Please copy, word for word, the line holding "I101V, when placed" and each line that follows it through the end of the entries, omitting any pictures.

--- Available records Enclosed Below ---

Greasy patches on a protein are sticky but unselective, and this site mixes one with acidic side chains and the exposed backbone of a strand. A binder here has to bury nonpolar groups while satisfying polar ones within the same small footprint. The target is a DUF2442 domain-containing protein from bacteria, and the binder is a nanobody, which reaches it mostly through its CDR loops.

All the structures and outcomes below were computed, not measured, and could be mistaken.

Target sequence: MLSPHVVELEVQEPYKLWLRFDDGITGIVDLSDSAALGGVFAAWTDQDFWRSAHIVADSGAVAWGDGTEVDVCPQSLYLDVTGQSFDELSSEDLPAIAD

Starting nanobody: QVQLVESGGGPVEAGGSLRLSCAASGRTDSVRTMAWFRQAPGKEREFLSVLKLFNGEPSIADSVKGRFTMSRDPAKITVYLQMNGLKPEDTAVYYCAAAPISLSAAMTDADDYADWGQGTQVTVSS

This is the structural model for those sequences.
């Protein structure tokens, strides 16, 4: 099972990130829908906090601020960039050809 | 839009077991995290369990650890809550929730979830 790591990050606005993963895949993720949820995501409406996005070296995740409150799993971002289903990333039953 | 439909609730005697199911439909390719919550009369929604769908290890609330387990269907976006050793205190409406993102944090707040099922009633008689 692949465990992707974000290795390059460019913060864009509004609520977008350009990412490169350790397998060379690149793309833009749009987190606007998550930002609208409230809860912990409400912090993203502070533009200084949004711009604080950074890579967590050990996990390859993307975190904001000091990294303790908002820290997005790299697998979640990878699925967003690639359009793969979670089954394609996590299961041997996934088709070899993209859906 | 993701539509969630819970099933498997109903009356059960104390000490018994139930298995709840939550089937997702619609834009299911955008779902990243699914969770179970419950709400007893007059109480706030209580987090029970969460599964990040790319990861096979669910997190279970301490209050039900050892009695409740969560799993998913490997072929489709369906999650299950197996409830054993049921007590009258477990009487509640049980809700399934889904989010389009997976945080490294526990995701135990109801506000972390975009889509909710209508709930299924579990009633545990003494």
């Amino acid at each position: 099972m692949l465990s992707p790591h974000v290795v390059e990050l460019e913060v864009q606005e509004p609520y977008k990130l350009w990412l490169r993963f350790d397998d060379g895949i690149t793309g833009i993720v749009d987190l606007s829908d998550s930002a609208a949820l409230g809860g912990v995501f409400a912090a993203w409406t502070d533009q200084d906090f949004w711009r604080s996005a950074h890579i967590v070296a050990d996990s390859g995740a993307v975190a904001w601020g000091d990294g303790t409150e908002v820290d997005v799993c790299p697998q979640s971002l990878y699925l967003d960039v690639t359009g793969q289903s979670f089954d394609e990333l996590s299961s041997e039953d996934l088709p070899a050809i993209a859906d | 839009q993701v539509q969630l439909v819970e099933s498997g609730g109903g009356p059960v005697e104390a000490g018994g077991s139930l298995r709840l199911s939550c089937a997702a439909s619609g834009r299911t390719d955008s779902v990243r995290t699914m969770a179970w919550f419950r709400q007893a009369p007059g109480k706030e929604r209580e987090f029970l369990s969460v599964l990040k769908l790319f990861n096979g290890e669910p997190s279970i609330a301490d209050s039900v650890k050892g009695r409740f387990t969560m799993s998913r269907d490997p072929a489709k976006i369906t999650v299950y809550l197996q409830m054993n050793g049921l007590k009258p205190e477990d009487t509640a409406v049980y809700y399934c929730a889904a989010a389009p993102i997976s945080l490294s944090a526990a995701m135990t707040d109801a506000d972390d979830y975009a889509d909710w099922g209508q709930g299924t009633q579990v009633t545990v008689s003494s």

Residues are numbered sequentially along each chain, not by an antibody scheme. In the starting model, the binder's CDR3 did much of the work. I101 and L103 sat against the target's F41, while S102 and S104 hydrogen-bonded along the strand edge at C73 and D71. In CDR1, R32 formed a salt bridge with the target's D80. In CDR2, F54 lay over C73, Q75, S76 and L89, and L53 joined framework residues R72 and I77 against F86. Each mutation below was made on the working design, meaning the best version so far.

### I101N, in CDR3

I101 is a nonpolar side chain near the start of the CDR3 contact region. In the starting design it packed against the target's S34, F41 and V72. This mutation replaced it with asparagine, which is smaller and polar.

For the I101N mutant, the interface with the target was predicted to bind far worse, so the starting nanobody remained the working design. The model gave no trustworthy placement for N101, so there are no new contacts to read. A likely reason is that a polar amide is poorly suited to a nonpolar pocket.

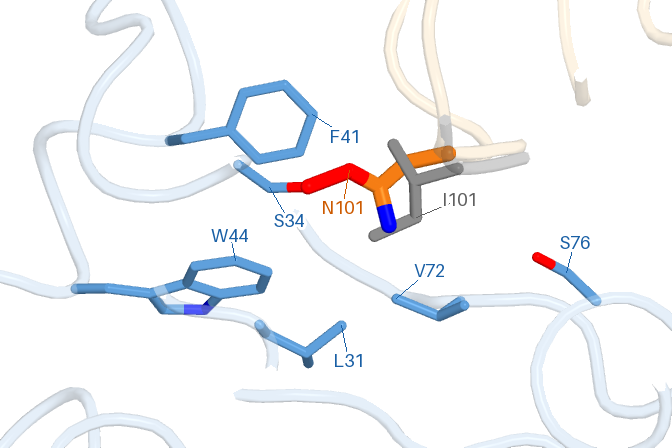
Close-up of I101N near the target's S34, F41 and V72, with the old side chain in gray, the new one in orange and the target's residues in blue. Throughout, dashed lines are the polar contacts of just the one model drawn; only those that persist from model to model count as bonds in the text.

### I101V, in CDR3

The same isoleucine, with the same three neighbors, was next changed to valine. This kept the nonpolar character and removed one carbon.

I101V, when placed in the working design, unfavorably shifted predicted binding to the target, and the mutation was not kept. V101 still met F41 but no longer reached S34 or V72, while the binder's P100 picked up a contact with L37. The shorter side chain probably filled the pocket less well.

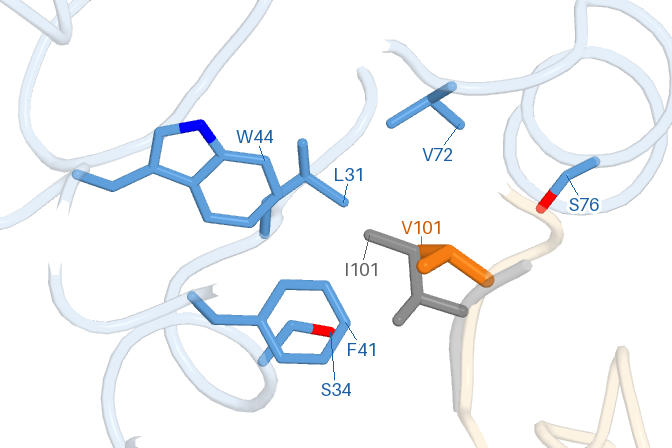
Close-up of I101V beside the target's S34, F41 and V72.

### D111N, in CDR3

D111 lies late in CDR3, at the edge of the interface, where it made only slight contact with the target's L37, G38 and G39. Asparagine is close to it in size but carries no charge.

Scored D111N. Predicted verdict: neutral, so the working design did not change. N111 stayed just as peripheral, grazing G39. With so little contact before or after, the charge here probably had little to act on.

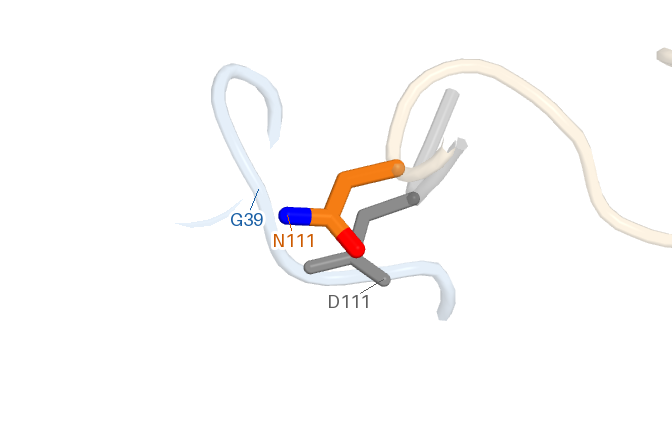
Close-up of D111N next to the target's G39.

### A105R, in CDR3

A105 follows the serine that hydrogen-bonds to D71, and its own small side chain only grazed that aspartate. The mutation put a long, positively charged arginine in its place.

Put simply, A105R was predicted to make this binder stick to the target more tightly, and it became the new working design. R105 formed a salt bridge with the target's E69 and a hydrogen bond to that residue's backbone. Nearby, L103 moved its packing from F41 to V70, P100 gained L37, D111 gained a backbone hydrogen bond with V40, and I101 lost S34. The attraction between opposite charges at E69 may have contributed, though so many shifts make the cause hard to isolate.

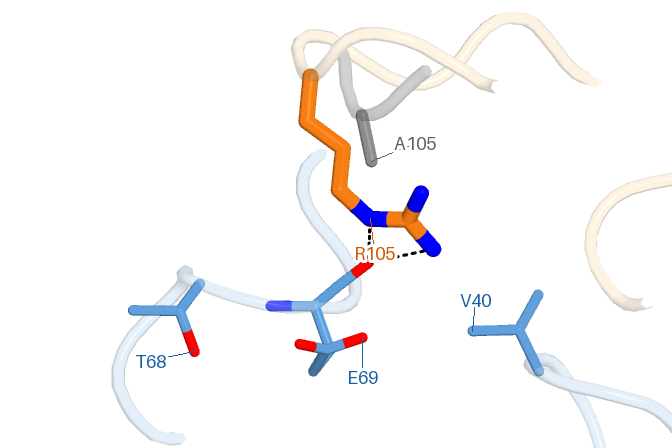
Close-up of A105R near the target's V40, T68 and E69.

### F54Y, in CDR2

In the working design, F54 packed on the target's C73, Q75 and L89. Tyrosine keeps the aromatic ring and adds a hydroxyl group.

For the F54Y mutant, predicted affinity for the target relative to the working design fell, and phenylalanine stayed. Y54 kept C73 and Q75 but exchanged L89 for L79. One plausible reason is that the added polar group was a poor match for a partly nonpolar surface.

--- End of Enclosed Available records ---

▸ Response
I101V, when placed in the working design, unfavorably shifted predicted binding to the target, and the mutation was not kept. V101 still met F41 but no longer reached S34 or V72, while the binder's P100 picked up a contact with L37. The shorter side chain probably filled the pocket less well.

Close-up of I101V beside the target's S34, F41 and V72.

### D111N, in CDR3

D111 lies late in CDR3, at the edge of the interface, where it made only slight contact with the target's L37, G38 and G39. Asparagine is close to it in size but carries no charge.

Scored D111N. Predicted verdict: neutral, so the working design did not change. N111 stayed just as peripheral, grazing G39. With so little contact before or after, the charge here probably had little to act on.

Close-up of D111N next to the target's G39.

### A105R, in CDR3

A105 follows the serine that hydrogen-bonds to D71, and its own small side chain only grazed that aspartate. The mutation put a long, positively charged arginine in its place.

Put simply, A105R was predicted to make this binder stick to the target more tightly, and it became the new working design. R105 formed a salt bridge with the target's E69 and a hydrogen bond to that residue's backbone. Nearby, L103 moved its packing from F41 to V70, P100 gained L37, D111 gained a backbone hydrogen bond with V40, and I101 lost S34. The attraction between opposite charges at E69 may have contributed, though so many shifts make the cause hard to isolate.

Close-up of A105R near the target's V40, T68 and E69.

### F54Y, in CDR2

In the working design, F54 packed on the target's C73, Q75 and L89. Tyrosine keeps the aromatic ring and adds a hydroxyl group.

For the F54Y mutant, predicted affinity for the target relative to the working design fell, and phenylalanine stayed. Y54 kept C73 and Q75 but exchanged L89 for L79. One plausible reason is that the added polar group was a poor match for a partly nonpolar surface.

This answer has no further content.